I see two interesting points in this argument: (1) is there a purely algebraic proof of the last part? I haven’t thought very hard about this yet, but it would be nice to have one; (2) the appearance of the fourth moment of $latex \rho$ is nicely reminiscent of the Larsen alternative (see Section 6.3 of my notes on representation theory, for instance…)
no doubt I am missing something, but why can’t rho of g sometimes have trace zero? (This calculation reminds me of one I had to do a while ago with L^1 norms of characters)
You’re right that I was a bit too fast — the argument goes through if the group is a connected Lie group (the function |Tr(rho(g))|^2 is continuous and the equality implies that its value is either 0 or d^2 at any point, and so it must be constant, and equal to d^2 since it is a non-zero representation), but it might not work otherwise. (I’ll look for counterexamples in finite groups…)
Indeed, if one takes a dihedral group of order 8, the unique 2-dimensional representation has |tr(rho)|^2 taking values 0 and 4, and it is the direct sum of the four one-dimensional characters! Thanks for catching this…
I think this is an algebraic version of what you wrote down in the last step, although I can’t see why it is completely parallel:
Let $\chi(g) = Tr (\rho(g))$. Now $\pi(g)$ acts on End(V).
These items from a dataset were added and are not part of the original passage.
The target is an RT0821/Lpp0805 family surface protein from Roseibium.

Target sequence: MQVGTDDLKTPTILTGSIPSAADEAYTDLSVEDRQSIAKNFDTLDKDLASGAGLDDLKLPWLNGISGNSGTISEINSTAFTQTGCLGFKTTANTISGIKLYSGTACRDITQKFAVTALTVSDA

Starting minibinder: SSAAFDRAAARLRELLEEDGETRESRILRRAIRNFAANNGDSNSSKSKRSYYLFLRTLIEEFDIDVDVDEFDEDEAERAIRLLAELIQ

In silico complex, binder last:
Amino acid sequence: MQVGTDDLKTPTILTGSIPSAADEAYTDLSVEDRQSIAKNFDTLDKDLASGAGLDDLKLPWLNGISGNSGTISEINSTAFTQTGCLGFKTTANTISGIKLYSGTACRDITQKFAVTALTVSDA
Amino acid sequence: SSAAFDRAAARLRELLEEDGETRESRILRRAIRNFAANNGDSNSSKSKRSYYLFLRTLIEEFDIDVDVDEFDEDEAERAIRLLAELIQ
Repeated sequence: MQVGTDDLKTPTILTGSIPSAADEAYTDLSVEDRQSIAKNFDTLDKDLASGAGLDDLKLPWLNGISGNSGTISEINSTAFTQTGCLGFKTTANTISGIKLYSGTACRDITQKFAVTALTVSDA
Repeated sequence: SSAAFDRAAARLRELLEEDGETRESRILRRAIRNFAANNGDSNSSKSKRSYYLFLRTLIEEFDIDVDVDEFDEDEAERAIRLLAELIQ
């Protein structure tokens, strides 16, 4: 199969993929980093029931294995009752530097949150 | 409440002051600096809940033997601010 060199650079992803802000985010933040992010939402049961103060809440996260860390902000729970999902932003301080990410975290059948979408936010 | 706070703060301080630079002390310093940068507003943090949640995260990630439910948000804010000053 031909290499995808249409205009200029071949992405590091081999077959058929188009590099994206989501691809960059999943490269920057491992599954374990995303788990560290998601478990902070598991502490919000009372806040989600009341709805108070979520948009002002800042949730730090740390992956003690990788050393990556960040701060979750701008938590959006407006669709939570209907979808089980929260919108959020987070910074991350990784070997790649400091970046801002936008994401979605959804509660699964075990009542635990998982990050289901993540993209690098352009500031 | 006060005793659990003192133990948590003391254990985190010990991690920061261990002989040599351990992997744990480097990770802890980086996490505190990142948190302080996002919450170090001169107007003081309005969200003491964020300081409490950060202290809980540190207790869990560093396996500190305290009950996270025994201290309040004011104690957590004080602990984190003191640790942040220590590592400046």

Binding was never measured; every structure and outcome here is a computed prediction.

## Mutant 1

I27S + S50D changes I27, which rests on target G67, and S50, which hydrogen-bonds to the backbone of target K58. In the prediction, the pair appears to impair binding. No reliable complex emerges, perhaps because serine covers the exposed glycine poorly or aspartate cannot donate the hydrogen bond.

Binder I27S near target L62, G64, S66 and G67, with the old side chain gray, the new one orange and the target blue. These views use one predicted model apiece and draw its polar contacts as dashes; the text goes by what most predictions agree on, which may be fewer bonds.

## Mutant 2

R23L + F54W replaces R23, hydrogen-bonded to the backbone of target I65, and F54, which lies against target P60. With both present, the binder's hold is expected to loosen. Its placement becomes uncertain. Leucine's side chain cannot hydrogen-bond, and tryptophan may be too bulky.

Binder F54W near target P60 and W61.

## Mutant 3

Consider a weighted average of these maps: $$\int_G |\chi(g)|^2 \pi(g) dg$$
This is an endomorphism of End(V) that projects onto the subspace fixed by all $|\chi(g)|^2 g$. Thus its trace is the dimension of the fixed subspace, which has dimension at most $d^2$.
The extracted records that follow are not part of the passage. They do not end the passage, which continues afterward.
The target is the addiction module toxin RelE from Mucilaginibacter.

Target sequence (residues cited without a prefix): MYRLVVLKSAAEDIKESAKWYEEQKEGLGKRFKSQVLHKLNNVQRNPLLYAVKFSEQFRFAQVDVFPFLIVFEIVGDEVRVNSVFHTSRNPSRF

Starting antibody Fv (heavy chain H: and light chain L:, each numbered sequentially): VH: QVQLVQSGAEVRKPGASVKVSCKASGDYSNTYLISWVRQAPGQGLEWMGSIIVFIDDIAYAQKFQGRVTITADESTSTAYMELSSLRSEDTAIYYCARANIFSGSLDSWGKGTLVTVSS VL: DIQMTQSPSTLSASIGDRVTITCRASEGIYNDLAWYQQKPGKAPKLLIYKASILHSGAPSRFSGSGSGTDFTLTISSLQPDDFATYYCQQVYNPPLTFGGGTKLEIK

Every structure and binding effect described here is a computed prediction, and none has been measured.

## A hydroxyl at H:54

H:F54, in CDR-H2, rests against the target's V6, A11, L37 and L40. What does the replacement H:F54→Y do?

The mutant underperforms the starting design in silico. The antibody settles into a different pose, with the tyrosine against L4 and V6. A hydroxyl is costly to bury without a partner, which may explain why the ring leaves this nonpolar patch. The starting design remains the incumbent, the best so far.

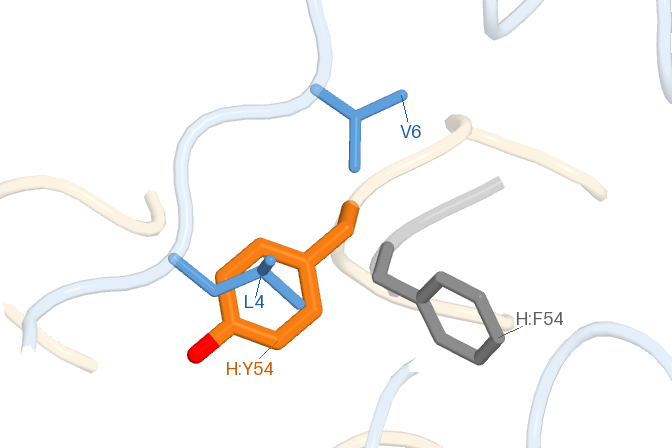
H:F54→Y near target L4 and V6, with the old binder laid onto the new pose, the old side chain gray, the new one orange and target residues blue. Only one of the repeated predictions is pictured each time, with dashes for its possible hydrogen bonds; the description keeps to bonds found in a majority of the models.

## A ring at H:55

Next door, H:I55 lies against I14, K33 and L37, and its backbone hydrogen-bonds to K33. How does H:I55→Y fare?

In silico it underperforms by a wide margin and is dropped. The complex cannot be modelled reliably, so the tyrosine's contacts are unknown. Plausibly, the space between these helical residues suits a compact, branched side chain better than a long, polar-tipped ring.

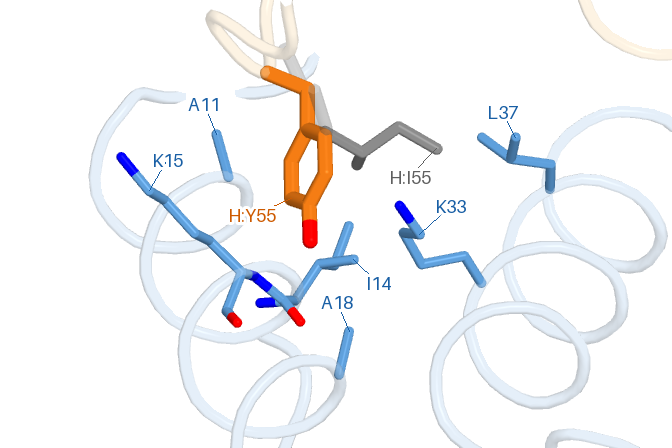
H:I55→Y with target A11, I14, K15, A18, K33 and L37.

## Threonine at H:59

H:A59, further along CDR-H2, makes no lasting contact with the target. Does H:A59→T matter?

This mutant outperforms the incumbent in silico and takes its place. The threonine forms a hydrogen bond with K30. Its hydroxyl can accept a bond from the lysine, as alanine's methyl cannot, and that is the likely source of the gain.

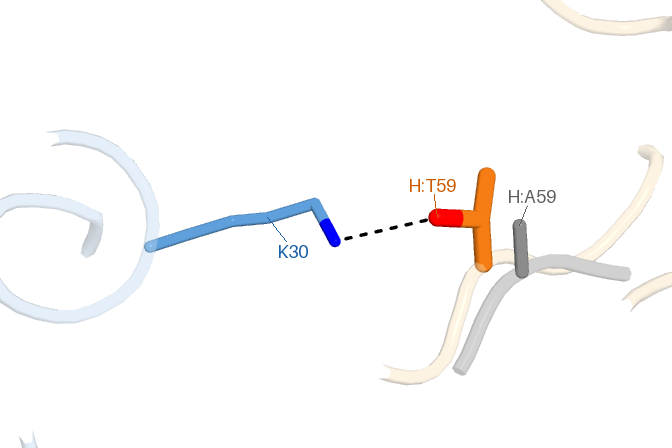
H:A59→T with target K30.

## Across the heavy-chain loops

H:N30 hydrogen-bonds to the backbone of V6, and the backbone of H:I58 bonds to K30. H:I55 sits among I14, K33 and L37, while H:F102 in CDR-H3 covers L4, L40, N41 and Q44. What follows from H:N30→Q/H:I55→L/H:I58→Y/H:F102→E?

On the other hand, the trace of this operator is also $\int_G |\chi(g)|^4 dg$, which is $d^2$ as you have argued.
So every endomorphism of End(V) is fixed by $|\chi(g)|^2 g$. This implies that for any $v \in V$,
$|\chi (g)|^2 g \cdot T(v) = T(gv)$
Take $g$ to be the identity, we see that $|\chi(1)|^2 = 1$, meaning that $\rho$ is dimension 1 to start with.